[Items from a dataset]
----

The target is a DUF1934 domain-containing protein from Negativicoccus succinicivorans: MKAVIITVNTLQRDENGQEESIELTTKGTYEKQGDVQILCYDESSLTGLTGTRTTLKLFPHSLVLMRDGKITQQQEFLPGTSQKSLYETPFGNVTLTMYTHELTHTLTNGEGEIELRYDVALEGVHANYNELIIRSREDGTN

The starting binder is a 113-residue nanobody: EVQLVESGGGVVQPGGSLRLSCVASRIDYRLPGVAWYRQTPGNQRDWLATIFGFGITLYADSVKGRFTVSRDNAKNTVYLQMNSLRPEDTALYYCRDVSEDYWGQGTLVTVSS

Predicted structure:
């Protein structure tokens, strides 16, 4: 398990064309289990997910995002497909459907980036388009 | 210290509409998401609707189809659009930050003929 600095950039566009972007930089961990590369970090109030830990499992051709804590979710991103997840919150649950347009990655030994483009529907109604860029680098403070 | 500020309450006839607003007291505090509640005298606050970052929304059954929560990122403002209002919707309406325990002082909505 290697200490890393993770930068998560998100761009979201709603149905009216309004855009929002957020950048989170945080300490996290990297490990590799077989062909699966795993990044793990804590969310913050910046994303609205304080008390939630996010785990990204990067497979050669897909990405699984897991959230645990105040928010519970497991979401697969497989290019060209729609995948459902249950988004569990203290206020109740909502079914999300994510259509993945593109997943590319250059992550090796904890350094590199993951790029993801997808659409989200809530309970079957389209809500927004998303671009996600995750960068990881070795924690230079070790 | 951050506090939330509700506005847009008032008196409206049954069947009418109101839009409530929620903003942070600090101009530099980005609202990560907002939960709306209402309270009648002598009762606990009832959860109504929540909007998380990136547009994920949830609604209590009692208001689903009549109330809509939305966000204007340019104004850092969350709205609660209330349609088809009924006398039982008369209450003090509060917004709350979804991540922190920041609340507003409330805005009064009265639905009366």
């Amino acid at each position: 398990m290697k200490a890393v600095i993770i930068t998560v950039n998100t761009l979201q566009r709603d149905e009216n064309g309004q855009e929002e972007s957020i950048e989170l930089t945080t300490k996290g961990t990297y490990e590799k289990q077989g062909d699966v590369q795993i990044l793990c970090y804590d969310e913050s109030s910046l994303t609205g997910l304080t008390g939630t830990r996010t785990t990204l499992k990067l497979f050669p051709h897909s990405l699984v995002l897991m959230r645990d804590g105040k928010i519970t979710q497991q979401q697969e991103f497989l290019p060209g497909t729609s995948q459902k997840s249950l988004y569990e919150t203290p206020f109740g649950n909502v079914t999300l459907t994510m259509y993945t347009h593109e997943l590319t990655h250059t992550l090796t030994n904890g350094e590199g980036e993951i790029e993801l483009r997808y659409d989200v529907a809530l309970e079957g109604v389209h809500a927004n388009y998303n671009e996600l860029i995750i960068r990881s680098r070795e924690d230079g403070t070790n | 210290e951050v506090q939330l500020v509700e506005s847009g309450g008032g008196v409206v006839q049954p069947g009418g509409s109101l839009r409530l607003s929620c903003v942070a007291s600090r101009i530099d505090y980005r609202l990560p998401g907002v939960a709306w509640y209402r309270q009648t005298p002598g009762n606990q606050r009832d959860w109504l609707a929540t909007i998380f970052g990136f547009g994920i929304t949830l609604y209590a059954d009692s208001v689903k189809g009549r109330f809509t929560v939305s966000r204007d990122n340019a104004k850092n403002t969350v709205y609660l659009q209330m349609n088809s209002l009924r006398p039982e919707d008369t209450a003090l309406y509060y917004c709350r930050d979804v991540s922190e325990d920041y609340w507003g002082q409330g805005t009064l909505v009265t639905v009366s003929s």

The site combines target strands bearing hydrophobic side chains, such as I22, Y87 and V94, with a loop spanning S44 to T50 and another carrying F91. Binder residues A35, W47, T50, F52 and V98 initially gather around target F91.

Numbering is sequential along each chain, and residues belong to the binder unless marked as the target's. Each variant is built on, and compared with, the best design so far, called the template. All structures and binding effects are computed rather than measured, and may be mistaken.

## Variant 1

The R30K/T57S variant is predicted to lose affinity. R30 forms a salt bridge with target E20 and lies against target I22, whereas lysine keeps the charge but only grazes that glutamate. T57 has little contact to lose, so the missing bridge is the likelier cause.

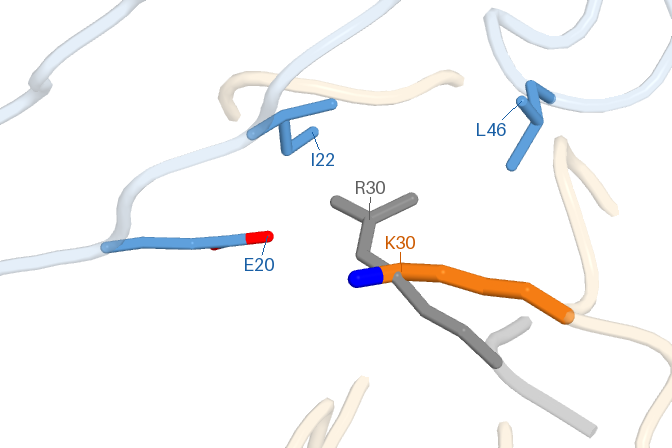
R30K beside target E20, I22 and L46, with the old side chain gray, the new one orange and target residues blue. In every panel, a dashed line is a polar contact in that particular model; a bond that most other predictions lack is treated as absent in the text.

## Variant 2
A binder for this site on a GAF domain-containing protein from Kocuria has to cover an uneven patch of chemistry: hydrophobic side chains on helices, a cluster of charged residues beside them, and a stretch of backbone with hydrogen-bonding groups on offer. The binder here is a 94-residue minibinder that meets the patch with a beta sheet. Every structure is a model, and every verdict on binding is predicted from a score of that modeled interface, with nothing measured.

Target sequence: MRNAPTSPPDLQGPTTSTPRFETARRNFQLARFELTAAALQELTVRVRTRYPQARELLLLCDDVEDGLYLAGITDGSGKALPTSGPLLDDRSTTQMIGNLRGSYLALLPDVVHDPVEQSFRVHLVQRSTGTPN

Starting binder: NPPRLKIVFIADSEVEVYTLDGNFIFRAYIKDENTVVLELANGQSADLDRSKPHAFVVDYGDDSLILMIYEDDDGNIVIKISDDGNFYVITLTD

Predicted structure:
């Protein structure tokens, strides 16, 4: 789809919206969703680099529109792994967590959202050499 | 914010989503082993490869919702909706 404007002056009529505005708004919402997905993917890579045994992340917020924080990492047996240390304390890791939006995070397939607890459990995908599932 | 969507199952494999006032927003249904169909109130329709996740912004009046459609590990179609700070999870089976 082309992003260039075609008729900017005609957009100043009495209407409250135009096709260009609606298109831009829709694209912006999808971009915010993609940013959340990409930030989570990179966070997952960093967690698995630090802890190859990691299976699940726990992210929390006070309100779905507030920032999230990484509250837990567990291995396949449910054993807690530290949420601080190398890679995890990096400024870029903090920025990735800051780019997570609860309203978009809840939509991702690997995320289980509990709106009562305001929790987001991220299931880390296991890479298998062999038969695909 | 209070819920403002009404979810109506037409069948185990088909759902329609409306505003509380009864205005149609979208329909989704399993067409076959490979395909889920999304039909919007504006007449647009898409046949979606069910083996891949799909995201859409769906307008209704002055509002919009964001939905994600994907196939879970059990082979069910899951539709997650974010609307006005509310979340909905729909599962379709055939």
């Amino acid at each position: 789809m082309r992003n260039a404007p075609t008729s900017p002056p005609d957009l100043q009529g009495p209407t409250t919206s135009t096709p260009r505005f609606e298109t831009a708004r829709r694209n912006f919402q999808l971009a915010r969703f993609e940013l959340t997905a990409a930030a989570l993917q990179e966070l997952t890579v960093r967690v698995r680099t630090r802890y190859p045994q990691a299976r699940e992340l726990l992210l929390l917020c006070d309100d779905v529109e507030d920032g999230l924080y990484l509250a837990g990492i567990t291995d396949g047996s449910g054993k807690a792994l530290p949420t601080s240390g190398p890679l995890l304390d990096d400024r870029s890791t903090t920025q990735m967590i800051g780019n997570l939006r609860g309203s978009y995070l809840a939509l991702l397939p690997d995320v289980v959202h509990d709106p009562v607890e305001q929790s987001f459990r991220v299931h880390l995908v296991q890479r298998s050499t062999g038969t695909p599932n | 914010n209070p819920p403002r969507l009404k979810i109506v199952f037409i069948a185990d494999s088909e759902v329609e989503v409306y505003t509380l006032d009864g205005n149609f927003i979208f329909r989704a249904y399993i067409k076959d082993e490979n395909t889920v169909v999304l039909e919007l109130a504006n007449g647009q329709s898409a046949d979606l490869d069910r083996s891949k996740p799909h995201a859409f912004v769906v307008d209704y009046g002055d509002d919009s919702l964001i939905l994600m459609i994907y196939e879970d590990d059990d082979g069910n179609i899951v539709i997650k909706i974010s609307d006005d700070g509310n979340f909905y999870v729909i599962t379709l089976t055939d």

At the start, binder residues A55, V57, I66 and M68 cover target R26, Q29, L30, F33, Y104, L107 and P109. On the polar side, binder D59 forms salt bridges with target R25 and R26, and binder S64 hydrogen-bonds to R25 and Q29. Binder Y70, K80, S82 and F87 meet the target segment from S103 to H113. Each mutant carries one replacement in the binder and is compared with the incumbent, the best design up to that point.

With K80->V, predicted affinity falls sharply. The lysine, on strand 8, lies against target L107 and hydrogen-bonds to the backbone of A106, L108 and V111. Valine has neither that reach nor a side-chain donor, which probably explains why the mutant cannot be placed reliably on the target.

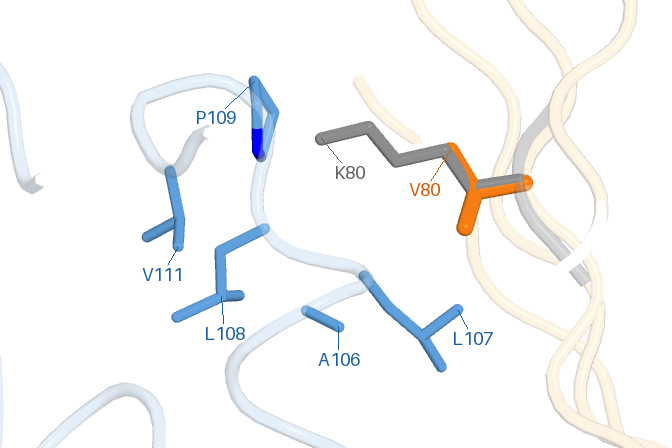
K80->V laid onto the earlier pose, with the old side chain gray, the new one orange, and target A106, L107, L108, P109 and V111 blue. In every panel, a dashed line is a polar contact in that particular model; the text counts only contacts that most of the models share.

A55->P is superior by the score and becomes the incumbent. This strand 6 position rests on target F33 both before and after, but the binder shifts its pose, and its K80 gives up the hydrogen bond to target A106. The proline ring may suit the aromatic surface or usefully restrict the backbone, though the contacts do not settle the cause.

----

ACTION ITEM | How many of the lines above include the word "contacts"? Only the number should be given.

PROBLEM SOLUTION | 2